Rotational isomerism in open-chain polychlorinated hydrocarbons: Problems in predicting conformations from carbon-chlorine stretching frequencies

Normal coordinate analysis calculations have been made to determine the carbon-chlorine stretching (v(C-Cl)) frequencies of model rotational isomers of 1,2-dichloroethane, 1,2-dichloropropane, 1,3-dichloropropane, 1,5-dichloropentane and 1,2,3-trichloropropane. The calculations were based on prior calculations on models of a number of primary and secondary monochlorohydrocarbons. The models were derived from the real isomers by ignoring the hydrogen atoms and considering only the heavy atom skeletal structure.

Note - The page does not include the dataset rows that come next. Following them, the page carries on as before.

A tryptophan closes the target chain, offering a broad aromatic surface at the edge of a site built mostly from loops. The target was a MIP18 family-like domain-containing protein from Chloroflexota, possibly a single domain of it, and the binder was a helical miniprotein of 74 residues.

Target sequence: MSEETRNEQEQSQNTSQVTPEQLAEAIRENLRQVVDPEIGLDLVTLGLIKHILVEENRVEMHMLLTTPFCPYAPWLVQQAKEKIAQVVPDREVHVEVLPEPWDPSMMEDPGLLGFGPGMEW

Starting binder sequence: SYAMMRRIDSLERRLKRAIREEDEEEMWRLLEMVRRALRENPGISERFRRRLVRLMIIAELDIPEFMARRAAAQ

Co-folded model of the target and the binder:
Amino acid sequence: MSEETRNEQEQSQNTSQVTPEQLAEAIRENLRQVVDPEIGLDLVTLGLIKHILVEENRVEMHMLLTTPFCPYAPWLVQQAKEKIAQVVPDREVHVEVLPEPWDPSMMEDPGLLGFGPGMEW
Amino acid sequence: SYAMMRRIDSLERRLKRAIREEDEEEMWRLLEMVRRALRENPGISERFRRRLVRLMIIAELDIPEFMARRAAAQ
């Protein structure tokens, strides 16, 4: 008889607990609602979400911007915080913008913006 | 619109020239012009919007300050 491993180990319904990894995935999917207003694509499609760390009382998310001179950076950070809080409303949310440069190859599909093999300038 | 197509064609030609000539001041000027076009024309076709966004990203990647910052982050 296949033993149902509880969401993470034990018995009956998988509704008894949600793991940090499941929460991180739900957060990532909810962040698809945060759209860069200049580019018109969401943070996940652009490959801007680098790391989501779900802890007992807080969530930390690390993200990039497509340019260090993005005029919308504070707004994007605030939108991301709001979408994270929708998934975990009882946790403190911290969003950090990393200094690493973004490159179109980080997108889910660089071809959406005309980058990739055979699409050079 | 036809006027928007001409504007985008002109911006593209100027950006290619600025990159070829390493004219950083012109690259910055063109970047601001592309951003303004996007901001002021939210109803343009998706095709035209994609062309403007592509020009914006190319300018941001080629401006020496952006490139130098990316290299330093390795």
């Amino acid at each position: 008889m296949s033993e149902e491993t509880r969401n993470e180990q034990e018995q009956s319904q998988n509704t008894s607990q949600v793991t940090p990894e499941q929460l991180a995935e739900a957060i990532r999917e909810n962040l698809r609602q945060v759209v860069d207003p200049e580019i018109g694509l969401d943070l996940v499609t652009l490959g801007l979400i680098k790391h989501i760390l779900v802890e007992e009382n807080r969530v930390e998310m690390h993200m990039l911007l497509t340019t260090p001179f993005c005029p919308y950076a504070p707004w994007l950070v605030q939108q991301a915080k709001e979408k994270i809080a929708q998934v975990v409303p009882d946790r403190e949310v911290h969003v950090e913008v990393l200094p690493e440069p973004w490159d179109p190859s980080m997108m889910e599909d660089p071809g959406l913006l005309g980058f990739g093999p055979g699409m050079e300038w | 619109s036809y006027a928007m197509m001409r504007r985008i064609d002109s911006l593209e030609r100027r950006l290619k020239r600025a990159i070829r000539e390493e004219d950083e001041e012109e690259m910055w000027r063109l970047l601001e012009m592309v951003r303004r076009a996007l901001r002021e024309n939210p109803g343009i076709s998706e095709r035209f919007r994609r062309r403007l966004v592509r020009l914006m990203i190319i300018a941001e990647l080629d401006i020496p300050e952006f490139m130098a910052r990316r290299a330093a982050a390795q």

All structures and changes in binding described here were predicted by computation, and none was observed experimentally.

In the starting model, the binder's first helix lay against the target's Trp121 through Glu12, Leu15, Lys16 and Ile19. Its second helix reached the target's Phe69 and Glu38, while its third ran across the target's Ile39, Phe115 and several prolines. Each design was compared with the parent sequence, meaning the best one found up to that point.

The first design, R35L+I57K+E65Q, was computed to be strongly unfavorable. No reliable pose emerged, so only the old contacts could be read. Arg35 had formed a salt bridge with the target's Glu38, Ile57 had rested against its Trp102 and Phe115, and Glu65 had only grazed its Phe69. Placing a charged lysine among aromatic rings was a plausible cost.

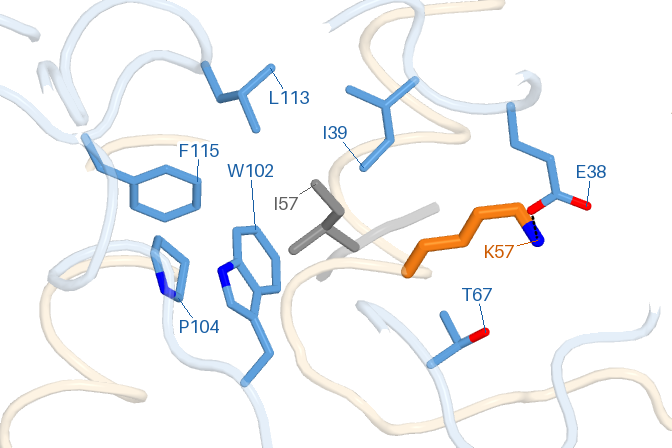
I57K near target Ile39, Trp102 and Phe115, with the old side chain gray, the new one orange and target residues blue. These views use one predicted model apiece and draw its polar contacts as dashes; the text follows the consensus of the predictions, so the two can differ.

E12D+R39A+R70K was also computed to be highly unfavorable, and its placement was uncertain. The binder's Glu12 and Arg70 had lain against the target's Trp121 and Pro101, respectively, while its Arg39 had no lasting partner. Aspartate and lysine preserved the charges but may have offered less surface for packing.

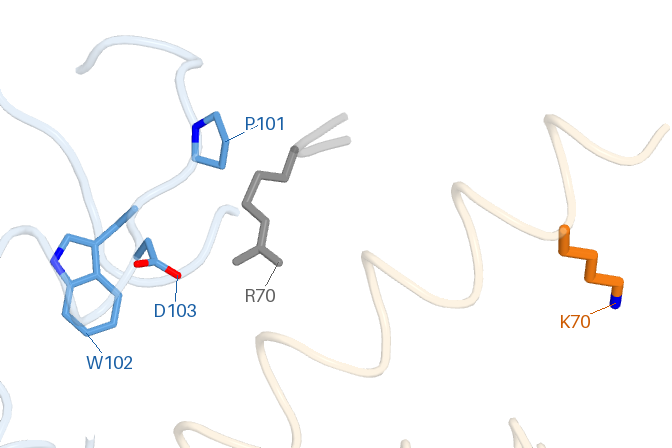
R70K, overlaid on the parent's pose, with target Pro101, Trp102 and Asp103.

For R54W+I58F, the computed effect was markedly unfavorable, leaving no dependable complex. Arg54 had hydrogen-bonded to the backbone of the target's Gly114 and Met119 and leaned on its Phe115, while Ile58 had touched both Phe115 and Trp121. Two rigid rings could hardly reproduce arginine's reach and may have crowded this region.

The possible effect on v(C-Cl) frequencies of coupling between C-C1 stretching and adjacent CH₂ rocking modes in some isomers was taken into account where necessary. The results, and in some cases the frequency of the highest ∠CCC deformation mode, are used to establish the conformations of rotational isomers present in these molecules in the vapour, liquid and crystalline states. Conclusions are drawn concerning the applicability of known v(C-Cl) frequency structure correlations for monochlorohydrocarbons to polysubstituted chlorohydrocarbons. v(C-Cl) frequency correlations and assignments have also been made for several chloropropanes containing one CCl₃ group.